REQUIRED WORK: Within the data that follows, set down exactly the lines from the one containing "F51→I beside target F12, T63 and F67." through the one containing "The starting design was", both ends included.
*** DATASET Section Begins ***
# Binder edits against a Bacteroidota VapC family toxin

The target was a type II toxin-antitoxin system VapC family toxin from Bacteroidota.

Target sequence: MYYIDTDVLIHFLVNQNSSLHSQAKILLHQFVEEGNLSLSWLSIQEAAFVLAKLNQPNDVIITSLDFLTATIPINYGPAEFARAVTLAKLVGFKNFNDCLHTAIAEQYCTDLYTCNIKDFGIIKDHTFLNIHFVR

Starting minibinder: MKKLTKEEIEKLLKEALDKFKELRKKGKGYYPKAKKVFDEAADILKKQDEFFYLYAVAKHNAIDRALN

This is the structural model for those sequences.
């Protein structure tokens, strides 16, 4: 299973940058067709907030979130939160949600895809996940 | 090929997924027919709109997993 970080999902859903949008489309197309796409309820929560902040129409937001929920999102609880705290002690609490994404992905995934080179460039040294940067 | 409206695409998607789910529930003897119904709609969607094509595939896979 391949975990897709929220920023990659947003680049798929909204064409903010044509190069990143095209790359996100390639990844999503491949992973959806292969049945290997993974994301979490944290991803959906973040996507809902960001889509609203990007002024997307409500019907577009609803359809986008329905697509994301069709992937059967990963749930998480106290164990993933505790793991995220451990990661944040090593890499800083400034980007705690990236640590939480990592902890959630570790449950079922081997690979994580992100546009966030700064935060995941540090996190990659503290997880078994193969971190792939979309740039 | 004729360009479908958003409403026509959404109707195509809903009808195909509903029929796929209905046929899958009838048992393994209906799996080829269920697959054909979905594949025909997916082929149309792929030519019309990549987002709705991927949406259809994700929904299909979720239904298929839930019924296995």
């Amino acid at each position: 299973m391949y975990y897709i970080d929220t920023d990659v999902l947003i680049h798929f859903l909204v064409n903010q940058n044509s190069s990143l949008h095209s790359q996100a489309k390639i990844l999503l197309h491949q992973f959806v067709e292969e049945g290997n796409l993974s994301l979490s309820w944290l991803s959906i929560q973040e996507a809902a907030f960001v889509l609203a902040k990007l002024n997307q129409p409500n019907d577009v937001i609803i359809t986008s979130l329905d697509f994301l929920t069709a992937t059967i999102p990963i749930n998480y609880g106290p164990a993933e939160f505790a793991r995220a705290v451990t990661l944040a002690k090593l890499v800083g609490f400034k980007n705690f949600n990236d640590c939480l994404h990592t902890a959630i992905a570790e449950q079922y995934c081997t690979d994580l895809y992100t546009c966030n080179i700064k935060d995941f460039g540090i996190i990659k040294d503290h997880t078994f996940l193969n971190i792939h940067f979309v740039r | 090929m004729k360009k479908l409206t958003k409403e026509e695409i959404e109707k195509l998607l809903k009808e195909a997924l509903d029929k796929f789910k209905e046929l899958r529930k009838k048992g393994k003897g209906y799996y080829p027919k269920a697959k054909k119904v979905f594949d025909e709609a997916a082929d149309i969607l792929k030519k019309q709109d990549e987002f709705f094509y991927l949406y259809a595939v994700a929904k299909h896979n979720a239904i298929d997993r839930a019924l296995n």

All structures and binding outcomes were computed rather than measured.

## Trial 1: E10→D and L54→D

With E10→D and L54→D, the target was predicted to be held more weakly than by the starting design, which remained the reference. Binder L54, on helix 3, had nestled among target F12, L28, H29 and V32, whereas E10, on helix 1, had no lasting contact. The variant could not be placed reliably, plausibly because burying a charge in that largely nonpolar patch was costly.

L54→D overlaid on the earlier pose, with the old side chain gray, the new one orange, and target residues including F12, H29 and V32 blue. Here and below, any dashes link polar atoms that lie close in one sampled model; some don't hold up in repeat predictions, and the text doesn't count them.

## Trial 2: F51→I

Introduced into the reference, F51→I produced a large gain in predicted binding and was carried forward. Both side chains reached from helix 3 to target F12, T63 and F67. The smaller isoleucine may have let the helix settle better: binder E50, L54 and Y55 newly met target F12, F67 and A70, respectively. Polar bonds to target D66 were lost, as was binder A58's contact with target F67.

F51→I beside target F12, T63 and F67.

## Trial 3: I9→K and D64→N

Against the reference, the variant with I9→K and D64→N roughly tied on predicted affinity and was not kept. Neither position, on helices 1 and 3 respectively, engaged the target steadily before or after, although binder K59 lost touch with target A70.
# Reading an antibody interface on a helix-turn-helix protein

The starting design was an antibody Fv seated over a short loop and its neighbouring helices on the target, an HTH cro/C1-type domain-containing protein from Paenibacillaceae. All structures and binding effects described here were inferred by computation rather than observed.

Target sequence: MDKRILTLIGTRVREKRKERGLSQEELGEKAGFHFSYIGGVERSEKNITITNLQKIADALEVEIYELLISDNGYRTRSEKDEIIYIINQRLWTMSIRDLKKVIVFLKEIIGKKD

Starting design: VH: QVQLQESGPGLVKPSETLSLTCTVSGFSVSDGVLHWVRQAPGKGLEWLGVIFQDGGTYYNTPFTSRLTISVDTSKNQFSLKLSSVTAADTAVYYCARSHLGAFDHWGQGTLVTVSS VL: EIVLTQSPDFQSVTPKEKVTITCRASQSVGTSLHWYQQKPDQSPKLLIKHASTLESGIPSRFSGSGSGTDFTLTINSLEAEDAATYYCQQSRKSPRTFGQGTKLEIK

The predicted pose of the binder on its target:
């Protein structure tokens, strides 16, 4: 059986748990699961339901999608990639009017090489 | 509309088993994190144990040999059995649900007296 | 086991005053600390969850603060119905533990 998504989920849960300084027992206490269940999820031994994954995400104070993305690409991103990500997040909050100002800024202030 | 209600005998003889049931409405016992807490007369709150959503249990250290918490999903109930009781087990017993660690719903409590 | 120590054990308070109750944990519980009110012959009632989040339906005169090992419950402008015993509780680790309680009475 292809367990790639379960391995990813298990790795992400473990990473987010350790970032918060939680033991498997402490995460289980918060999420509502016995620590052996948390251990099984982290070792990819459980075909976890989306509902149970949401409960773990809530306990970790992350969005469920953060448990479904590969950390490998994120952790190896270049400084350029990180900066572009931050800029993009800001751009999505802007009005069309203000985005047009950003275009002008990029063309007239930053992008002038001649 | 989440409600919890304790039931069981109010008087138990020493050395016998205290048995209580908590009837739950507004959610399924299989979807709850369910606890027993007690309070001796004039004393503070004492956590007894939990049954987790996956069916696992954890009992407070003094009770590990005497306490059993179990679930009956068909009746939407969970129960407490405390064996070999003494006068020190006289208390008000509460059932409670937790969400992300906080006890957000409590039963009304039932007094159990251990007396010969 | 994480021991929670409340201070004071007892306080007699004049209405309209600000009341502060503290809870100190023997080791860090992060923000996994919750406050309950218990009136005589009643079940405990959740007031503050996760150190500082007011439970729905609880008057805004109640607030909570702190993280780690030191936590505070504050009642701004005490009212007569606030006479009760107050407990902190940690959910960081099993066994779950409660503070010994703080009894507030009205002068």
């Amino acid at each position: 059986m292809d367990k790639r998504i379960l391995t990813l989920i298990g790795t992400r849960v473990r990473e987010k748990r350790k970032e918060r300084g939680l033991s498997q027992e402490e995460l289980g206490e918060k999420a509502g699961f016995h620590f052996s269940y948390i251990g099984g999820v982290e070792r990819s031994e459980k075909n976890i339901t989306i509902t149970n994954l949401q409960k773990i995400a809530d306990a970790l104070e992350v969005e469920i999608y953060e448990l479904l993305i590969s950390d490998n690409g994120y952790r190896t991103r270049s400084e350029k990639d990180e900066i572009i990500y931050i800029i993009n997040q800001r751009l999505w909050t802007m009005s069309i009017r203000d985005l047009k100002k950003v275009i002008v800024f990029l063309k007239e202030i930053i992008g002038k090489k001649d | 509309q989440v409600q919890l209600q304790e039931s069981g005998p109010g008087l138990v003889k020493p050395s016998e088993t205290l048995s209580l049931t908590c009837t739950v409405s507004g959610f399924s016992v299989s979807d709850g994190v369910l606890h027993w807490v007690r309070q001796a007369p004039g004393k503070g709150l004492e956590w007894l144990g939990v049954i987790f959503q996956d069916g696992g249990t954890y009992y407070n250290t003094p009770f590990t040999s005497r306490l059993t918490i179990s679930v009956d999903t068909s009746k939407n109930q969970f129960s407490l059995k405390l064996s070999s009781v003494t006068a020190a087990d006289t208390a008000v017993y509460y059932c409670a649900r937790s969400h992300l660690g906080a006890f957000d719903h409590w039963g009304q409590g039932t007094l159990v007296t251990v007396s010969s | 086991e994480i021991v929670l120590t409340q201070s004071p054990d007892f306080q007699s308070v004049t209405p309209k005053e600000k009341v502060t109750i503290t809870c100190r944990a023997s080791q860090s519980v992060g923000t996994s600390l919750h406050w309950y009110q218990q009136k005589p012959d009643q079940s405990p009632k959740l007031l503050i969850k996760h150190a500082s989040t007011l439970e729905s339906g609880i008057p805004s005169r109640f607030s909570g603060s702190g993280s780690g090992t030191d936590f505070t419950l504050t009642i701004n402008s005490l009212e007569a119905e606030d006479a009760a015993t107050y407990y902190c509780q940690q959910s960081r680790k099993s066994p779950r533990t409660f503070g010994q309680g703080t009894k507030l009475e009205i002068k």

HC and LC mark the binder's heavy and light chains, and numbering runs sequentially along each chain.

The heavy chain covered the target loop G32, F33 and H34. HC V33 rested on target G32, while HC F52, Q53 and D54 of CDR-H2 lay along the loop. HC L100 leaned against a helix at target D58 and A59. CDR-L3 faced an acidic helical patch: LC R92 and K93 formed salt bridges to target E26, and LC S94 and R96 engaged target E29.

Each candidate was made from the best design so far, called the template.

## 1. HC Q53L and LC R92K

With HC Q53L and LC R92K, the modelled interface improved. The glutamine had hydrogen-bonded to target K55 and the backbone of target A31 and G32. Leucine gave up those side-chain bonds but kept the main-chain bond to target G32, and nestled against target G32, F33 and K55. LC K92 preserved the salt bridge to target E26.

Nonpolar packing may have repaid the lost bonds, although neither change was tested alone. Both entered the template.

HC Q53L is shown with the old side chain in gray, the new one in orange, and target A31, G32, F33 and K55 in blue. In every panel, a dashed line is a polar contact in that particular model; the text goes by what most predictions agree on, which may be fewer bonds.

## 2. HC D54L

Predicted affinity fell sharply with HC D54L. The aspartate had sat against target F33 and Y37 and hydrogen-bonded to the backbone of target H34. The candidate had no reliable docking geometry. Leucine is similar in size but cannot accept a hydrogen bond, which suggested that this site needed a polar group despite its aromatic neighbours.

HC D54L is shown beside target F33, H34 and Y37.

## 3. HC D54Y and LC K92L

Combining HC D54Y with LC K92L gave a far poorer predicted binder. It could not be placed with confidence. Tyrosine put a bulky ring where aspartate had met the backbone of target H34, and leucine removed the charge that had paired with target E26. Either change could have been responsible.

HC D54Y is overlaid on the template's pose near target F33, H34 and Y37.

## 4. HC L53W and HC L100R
*** DATASET Section Ends ***
ANSWER TO THIS PROBLEM:
F51→I beside target F12, T63 and F67.

## Trial 3: I9→K and D64→N

Against the reference, the variant with I9→K and D64→N roughly tied on predicted affinity and was not kept. Neither position, on helices 1 and 3 respectively, engaged the target steadily before or after, although binder K59 lost touch with target A70.
# Reading an antibody interface on a helix-turn-helix protein

The starting design was an antibody Fv seated over a short loop and its neighbouring helices on the target, an HTH cro/C1-type domain-containing protein from Paenibacillaceae. All structures and binding effects described here were inferred by computation rather than observed.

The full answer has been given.